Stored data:
---------------
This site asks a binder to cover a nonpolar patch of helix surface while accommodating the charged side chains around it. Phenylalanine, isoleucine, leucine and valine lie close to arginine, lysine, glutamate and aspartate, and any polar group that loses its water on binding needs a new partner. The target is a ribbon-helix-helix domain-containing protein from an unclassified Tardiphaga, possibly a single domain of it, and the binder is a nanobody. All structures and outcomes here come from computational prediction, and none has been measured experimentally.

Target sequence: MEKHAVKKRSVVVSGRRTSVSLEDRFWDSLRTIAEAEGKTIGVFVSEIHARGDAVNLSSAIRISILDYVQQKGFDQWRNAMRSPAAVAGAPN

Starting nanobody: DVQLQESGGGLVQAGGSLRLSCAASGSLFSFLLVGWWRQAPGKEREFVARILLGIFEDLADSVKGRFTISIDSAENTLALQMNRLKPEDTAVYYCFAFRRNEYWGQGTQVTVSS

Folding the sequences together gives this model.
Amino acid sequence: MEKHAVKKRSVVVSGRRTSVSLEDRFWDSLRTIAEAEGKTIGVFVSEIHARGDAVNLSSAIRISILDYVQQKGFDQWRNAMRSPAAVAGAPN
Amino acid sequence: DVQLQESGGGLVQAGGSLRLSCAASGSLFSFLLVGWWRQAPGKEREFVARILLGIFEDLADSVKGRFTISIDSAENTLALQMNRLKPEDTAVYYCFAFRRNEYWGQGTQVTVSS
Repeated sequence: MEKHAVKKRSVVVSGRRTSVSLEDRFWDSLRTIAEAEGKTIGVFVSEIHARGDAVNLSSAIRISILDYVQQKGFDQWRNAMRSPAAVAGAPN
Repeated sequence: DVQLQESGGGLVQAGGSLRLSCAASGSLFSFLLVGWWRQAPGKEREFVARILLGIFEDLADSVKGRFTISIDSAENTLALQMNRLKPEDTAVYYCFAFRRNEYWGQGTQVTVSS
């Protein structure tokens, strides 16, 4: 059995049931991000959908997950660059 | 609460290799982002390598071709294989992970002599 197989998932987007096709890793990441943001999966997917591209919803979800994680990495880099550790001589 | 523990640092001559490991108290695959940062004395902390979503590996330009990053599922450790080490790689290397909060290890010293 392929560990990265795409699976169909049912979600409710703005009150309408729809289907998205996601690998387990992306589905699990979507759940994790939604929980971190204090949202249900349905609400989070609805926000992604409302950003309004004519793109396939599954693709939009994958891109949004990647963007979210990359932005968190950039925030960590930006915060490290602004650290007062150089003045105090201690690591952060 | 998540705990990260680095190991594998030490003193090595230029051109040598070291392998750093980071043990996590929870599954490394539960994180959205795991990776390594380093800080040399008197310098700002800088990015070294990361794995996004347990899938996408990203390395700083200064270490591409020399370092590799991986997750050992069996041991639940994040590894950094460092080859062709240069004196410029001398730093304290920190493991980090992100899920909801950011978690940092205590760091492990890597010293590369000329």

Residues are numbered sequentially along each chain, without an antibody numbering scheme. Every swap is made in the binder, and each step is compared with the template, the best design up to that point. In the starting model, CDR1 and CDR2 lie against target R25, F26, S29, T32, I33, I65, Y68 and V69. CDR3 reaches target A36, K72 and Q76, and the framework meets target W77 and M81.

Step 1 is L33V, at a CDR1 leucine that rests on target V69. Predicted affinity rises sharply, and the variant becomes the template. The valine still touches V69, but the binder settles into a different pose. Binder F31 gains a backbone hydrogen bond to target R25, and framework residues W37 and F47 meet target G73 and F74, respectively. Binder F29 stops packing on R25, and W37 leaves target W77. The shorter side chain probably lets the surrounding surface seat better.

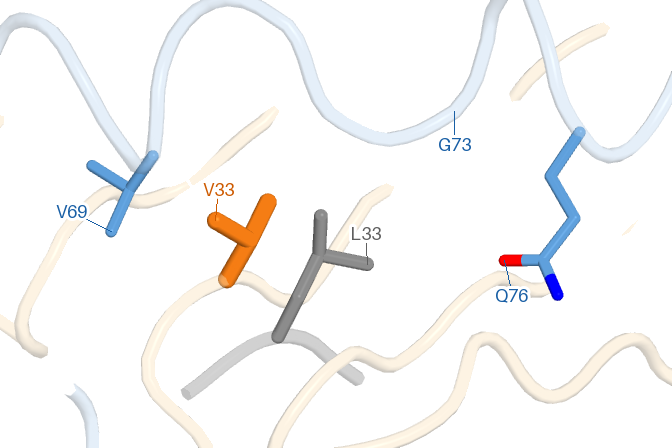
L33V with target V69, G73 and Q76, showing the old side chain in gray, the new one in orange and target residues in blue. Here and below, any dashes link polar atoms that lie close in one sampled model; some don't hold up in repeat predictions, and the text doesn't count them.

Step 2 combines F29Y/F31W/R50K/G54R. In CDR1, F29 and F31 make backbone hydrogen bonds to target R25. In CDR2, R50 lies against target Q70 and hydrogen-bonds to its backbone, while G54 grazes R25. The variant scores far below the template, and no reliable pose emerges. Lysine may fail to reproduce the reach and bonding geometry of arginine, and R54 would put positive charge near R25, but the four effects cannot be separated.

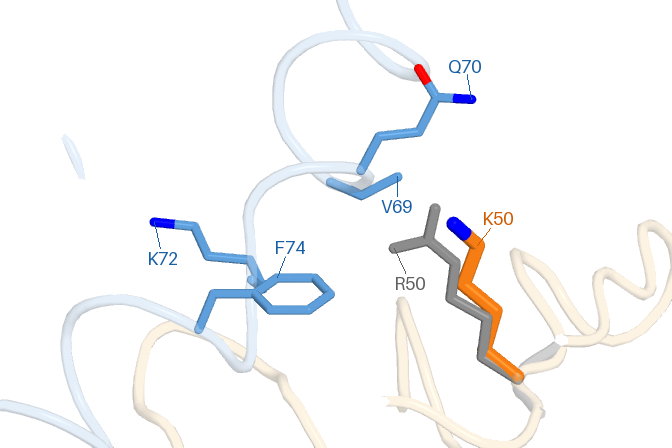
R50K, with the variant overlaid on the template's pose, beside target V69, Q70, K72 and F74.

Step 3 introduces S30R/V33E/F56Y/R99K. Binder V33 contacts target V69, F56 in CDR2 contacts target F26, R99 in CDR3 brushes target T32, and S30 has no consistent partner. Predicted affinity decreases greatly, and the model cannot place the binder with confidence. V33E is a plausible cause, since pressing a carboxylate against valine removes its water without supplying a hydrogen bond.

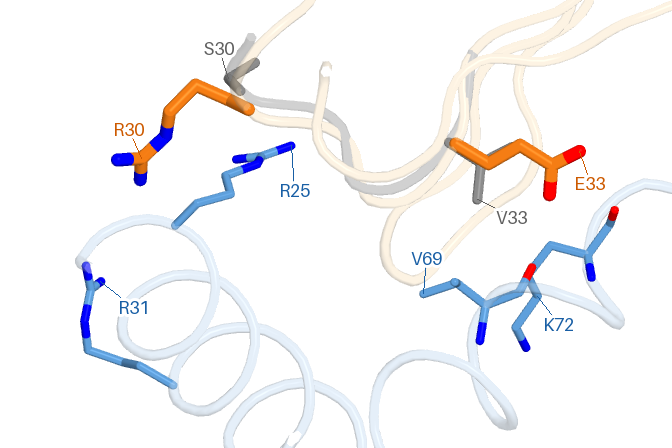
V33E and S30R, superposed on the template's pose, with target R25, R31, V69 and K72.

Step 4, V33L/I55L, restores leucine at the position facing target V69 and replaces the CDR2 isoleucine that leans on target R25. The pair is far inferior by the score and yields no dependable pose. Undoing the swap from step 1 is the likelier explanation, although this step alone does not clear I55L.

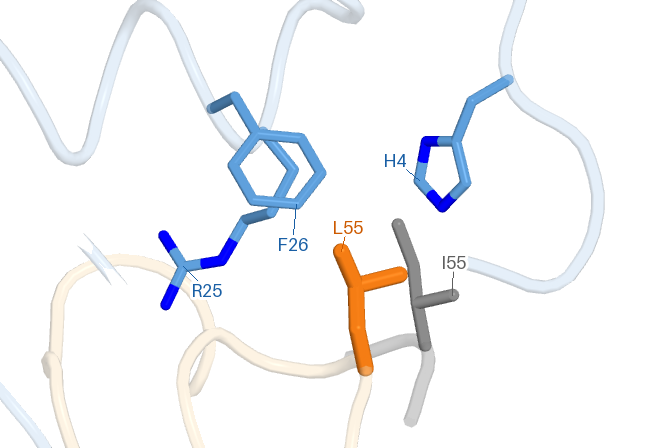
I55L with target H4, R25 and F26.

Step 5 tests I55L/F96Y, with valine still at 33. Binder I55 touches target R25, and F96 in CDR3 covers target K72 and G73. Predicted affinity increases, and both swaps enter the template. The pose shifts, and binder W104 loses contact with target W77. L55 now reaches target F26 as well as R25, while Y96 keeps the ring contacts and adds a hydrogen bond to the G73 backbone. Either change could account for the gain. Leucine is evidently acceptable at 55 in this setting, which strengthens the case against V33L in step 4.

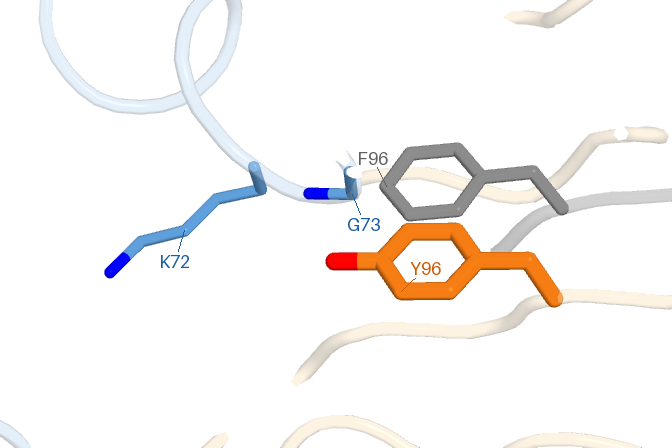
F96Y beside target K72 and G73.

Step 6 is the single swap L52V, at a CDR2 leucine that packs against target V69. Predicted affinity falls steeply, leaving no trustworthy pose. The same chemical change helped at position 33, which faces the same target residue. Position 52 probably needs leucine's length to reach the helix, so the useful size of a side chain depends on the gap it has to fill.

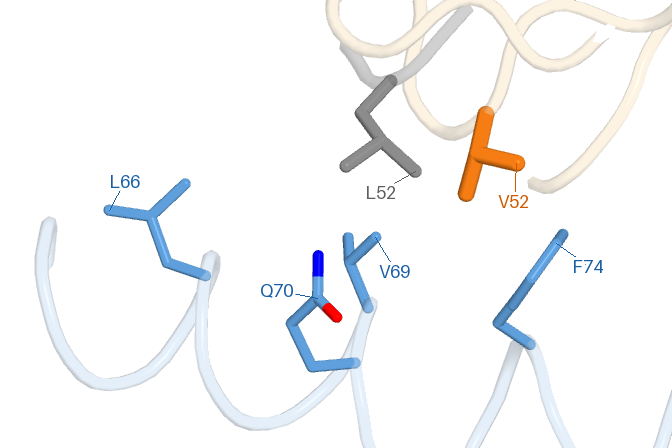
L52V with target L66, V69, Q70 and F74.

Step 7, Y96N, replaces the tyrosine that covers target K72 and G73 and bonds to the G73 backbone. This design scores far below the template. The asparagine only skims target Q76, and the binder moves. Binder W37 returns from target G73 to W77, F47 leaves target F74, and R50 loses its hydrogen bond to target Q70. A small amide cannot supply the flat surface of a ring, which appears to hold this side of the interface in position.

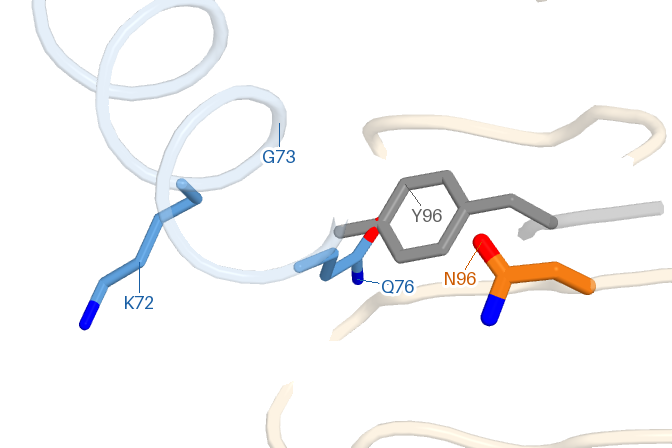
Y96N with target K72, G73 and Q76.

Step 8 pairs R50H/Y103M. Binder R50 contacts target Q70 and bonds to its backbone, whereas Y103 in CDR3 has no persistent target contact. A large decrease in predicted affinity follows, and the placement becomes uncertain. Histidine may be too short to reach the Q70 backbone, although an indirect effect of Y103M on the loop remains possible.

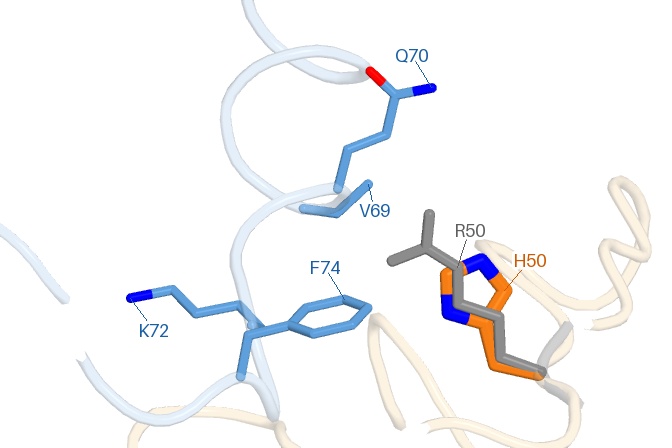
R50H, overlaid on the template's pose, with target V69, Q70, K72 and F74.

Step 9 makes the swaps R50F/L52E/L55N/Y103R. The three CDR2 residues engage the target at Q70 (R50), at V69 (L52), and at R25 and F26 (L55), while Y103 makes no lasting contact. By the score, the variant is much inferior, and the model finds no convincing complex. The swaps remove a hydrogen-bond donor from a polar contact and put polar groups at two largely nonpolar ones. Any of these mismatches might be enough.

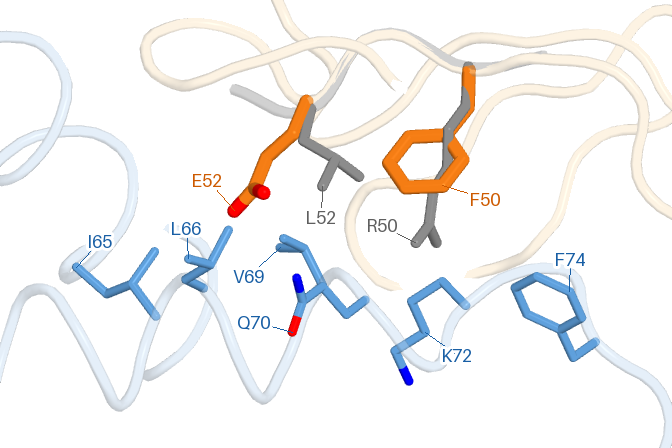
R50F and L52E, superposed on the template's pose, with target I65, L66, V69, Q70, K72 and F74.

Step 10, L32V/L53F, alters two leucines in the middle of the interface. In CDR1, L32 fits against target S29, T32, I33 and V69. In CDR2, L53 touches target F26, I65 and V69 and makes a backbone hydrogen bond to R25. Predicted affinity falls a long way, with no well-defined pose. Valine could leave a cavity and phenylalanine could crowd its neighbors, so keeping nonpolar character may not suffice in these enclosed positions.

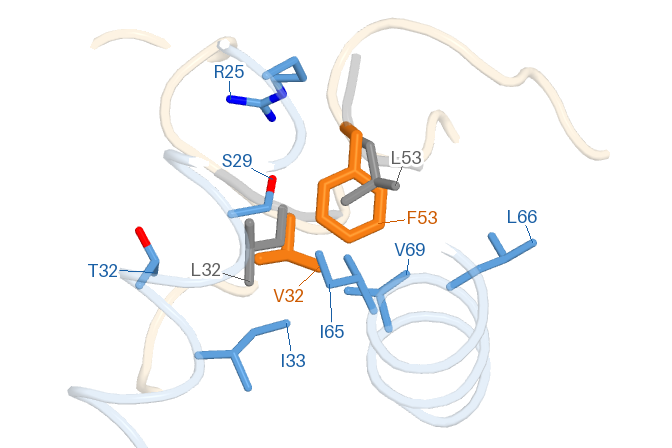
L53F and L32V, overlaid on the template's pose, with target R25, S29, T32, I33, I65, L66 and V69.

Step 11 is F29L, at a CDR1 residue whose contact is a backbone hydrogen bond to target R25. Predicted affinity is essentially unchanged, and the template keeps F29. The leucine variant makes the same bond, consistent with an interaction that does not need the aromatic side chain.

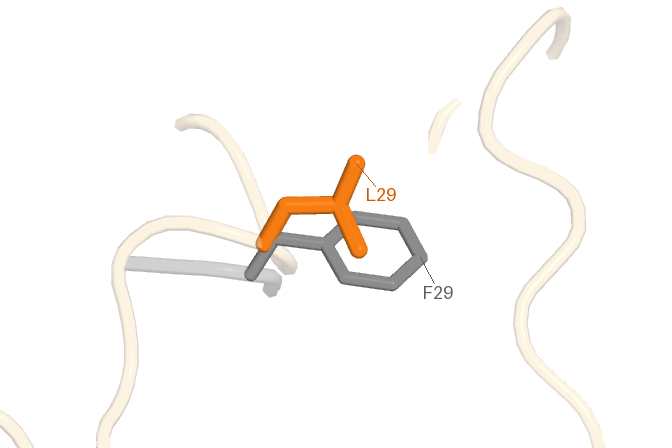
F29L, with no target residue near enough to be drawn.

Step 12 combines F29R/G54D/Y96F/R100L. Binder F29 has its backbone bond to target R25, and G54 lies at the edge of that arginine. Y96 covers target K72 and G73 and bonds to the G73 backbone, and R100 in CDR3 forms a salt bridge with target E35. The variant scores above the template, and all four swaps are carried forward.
---------------
_Your task_
Each line above starting at the one holding "I55L with target H4, R25 and F26." and ending at the one holding "L52V with target L66, V69, Q70 and F74." should be set down exactly as it stands, both ends included, with no pictures.

_Task solution_
I55L with target H4, R25 and F26.

Step 5 tests I55L/F96Y, with valine still at 33. Binder I55 touches target R25, and F96 in CDR3 covers target K72 and G73. Predicted affinity increases, and both swaps enter the template. The pose shifts, and binder W104 loses contact with target W77. L55 now reaches target F26 as well as R25, while Y96 keeps the ring contacts and adds a hydrogen bond to the G73 backbone. Either change could account for the gain. Leucine is evidently acceptable at 55 in this setting, which strengthens the case against V33L in step 4.

F96Y beside target K72 and G73.

Step 6 is the single swap L52V, at a CDR2 leucine that packs against target V69. Predicted affinity falls steeply, leaving no trustworthy pose. The same chemical change helped at position 33, which faces the same target residue. Position 52 probably needs leucine's length to reach the helix, so the useful size of a side chain depends on the gap it has to fill.

L52V with target L66, V69, Q70 and F74.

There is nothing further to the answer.